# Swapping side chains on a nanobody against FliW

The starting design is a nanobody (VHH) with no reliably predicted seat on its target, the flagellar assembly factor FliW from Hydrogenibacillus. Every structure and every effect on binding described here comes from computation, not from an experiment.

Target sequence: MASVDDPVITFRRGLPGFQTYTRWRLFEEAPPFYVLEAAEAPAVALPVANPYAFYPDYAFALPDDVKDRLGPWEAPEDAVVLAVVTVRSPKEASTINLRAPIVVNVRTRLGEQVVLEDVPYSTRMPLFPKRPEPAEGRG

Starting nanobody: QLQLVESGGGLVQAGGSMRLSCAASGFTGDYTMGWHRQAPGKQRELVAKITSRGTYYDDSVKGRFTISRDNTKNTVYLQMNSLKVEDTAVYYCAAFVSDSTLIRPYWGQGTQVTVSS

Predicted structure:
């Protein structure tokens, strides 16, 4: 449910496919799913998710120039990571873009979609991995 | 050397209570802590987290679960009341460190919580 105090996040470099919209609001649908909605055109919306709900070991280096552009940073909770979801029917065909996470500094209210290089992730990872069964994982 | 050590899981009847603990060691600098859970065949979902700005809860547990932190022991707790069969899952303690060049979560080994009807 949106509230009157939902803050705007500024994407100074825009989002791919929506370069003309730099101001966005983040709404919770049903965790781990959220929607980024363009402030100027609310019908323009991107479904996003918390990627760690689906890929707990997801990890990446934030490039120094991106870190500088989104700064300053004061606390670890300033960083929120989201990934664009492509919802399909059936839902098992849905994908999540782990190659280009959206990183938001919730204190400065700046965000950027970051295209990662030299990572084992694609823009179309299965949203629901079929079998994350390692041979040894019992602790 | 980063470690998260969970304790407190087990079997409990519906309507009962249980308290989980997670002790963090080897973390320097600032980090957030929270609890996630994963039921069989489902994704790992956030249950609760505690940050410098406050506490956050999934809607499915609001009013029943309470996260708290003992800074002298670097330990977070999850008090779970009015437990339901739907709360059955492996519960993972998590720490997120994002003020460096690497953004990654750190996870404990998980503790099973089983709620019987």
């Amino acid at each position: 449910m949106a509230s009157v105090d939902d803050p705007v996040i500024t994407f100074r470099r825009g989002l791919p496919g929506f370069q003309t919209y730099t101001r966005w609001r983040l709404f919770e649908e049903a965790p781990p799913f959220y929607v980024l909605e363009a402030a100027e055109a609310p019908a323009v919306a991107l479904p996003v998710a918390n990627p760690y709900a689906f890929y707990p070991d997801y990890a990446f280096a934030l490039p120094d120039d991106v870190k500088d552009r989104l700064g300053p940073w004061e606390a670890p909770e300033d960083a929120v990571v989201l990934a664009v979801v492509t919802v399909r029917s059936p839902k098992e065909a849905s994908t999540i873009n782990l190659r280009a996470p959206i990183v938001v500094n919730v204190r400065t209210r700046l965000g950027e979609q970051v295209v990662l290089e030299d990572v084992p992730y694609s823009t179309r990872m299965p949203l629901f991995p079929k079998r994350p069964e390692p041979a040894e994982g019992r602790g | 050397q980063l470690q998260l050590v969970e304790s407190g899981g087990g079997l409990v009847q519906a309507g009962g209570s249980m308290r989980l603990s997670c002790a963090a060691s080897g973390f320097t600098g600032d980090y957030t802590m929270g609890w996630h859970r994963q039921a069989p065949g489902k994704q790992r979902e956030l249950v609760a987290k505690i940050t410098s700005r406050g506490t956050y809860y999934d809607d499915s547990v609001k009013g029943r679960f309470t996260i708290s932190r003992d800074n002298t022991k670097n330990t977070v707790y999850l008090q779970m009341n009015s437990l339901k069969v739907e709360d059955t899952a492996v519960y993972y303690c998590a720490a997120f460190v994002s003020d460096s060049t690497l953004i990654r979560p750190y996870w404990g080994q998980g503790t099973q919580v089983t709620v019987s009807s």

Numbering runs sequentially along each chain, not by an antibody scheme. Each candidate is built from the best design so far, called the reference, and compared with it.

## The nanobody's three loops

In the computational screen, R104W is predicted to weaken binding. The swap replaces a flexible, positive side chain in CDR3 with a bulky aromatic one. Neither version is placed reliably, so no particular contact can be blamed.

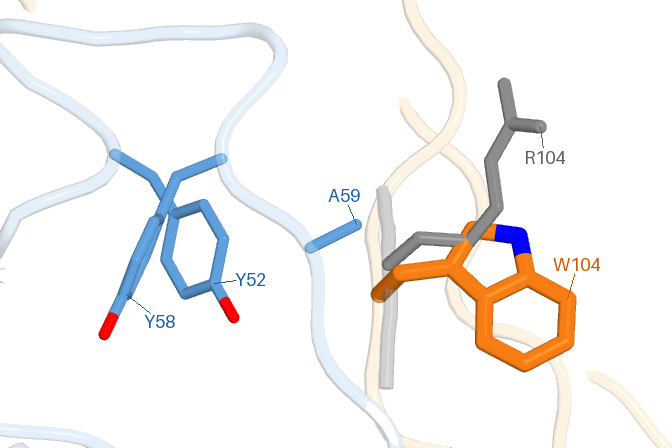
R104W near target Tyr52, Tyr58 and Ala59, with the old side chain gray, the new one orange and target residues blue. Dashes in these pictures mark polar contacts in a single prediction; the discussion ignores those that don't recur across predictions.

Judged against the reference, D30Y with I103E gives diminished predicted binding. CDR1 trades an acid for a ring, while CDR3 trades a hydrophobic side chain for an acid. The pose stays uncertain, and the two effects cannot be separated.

To do:
The response must contain each line above that holds the string "FliW".

Written answer:
# Swapping side chains on a nanobody against FliW
The starting design is a nanobody (VHH) with no reliably predicted seat on its target, the flagellar assembly factor FliW from Hydrogenibacillus. Every structure and every effect on binding described here comes from computation, not from an experiment.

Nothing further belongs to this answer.